Ирка не стала растрачивать себя на мальчишек с липкими руками. Она открыла газету, пестревшую объявлениями о тайском массаже, саунах с развлечениями и прочих сопутствующих услугах, и позвонила по нескольким телефонам, пытаясь устроиться на работу.

Три конторы оказались захудалыми берлогами, уровня ее собственного жилища, – голые стены, грязное белье, усталые престарелые тетки. А вот четвертая ей приглянулась. Контора располагалась нелегально в стенах плавательного бассейна. Да какого! Блестящий изумрудный кафель, голубая прозрачная вода, тренажеры, сауна и шикарные помещения для приема посетителей в подвале.

И еще приглянулся ей парень, показавший все эти прелести и потребовавший, чтобы и Ирка предъявила свои. Претендентка на вакансию представила товар лицом, и парень, Жорик его звали, не устоял перед дегустацией этого редкостного товара. После, когда они, покуривая, лежали на обитом бархатом диване, он пообещал ей золотые горы и что-то еще по мелочам от себя в придачу.

С начала новой недели Ирку оформили на работу инструктором по плаванию.
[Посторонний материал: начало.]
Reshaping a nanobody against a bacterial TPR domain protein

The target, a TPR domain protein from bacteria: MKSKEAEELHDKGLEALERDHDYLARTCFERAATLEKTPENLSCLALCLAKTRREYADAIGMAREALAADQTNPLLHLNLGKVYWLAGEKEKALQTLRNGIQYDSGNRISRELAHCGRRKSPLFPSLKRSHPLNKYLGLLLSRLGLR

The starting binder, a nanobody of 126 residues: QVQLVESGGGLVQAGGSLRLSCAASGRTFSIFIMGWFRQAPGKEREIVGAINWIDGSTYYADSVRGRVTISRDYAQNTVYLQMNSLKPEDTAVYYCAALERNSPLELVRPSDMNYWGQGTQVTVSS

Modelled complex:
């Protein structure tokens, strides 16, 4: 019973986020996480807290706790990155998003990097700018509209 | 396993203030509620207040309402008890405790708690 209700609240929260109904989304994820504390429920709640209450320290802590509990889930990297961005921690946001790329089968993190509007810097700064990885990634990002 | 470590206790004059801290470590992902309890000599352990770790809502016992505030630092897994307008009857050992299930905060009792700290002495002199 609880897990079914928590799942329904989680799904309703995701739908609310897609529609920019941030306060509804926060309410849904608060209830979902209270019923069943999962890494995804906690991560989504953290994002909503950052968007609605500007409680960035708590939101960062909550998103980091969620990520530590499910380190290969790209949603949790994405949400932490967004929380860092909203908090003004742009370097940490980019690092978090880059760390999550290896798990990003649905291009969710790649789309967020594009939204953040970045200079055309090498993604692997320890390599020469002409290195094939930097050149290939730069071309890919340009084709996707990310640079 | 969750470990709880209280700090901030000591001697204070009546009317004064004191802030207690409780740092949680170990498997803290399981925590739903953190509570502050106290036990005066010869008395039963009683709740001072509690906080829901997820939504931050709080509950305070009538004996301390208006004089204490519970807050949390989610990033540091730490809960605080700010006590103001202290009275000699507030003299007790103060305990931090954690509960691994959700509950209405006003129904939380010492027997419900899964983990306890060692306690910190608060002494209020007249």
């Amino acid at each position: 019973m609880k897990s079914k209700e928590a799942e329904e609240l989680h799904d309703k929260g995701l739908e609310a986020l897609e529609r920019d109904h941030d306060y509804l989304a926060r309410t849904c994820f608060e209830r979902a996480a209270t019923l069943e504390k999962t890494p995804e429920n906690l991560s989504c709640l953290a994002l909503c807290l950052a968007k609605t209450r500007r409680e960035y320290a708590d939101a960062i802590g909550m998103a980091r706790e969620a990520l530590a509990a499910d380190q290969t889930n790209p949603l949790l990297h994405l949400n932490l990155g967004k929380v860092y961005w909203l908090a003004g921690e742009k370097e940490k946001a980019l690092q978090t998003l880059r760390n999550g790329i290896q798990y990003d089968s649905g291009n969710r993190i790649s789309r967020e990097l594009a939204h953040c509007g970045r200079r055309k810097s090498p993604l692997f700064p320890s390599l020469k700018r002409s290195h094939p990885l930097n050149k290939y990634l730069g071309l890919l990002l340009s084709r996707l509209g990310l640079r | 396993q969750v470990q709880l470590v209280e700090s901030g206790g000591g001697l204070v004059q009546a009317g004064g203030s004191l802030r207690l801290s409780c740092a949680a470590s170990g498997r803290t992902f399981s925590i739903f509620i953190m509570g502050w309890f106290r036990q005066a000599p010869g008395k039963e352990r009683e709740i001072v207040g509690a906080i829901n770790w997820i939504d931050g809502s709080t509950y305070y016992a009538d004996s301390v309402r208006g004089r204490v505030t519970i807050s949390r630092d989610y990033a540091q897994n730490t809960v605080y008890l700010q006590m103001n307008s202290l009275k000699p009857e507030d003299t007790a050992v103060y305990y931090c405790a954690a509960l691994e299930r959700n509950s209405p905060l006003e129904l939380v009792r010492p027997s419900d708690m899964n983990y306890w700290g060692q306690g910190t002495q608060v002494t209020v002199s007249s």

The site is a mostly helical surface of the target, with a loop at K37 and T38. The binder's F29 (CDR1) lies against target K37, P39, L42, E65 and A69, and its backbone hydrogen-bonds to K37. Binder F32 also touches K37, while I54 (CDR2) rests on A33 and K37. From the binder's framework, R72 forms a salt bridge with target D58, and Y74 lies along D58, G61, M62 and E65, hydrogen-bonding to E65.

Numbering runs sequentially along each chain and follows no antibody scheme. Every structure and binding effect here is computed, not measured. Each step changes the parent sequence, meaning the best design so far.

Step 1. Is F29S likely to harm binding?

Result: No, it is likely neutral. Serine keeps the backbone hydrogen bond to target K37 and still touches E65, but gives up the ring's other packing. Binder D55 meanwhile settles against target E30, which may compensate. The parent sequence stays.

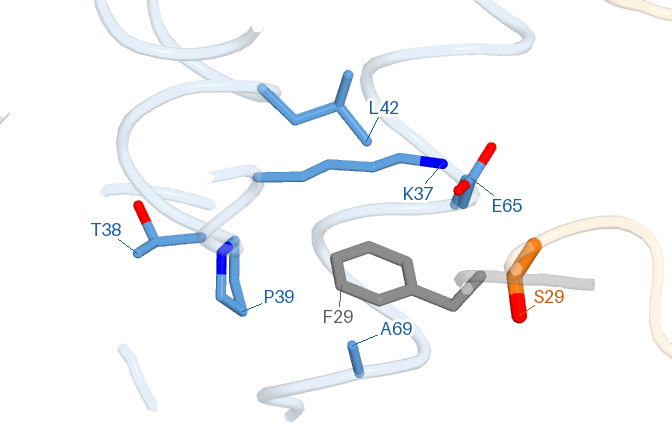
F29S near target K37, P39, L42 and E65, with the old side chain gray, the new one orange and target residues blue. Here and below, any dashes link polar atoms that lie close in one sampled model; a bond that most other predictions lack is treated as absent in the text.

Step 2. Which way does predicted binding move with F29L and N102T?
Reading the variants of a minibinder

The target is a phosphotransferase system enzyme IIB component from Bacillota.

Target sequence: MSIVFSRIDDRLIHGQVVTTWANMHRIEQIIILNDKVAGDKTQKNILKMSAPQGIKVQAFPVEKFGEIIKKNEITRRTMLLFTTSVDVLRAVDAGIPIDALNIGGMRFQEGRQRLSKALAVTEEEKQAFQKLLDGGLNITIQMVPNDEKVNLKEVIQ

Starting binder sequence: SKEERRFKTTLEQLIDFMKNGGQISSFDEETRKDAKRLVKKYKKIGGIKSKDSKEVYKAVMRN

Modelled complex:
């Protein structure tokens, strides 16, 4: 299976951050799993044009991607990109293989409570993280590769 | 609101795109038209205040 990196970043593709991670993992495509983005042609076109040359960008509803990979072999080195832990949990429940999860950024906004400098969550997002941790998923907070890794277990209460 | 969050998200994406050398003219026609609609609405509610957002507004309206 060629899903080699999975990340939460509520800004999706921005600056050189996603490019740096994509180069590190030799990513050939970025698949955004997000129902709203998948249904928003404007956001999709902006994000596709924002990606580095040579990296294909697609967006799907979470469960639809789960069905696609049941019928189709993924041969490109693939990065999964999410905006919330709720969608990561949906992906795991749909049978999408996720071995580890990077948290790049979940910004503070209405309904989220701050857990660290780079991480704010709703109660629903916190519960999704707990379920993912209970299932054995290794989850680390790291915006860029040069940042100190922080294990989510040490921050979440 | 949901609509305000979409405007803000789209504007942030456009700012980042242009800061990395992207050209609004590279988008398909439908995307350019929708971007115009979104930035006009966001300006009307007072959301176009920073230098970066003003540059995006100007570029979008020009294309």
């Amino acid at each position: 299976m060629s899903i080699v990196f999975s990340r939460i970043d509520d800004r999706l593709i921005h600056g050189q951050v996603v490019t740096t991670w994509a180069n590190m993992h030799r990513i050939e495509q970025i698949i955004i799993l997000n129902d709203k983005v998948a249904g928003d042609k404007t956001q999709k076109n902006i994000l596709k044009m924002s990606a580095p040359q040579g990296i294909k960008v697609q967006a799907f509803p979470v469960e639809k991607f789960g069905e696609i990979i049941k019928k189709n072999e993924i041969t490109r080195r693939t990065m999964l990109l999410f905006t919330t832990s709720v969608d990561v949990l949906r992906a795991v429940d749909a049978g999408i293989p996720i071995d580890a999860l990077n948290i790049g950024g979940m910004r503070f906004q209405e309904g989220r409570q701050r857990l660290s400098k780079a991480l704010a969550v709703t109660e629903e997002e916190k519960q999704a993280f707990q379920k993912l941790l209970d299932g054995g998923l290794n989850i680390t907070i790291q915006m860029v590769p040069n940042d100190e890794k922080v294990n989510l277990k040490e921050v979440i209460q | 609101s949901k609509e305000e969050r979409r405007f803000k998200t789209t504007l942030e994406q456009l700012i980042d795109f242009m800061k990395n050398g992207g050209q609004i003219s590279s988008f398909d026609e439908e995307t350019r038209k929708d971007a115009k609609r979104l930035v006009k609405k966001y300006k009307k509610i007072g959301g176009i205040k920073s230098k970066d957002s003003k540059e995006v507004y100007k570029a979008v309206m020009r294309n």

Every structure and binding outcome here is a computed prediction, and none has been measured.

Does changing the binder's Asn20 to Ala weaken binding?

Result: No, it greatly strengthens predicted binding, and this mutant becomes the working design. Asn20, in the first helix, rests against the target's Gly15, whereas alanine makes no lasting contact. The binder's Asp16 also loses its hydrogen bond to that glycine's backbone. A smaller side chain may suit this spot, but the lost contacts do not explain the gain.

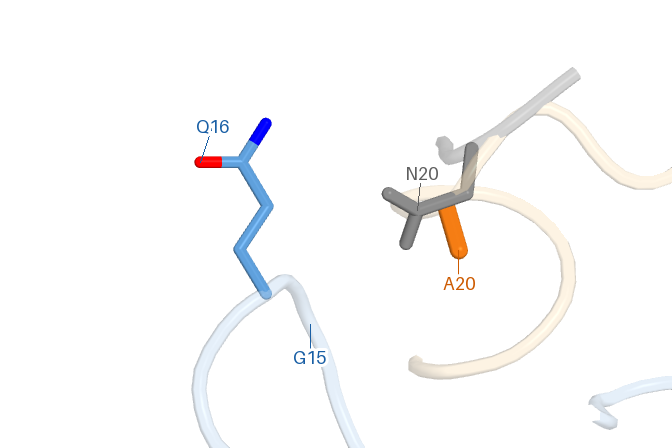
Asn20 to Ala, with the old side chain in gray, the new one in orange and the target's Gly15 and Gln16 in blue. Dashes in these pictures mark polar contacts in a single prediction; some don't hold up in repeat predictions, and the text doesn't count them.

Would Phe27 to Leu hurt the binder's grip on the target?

Ей выдали ярко-красный купальник и заставили собрать непокорные кудри на затылке. Первые три дня пожилая женщина, работающая в раздевалке, повторяла ей часто: «Подбери живот!» Ирка втягивала в себя живот перед зеркалом и сама же собой восхищалась: она была точно тростинка, на которой выросли четыре упругих мяча – два впереди сверху и два сзади внизу. Она легкой походкой перебегала из одного угла бассейна в другой, чтобы напомнить нерадивым пловцам надеть шапочку или сообщить, что оплаченное время их пребывания в голубой воде закончилось. Женщины смотрели ей вслед с ненавистью, мужчины торопились поскорее нырнуть, чтобы остыть.

Заказы посыпались с первых же минут ее пребывания в бассейне. Каждые два часа Ирка бесследно исчезала со своего поста у воды и появлялась всегда ровно через тридцать минут, одаривая пловцов, рыщущих взглядом в поисках ее быстрых ножек, сияющей улыбкой.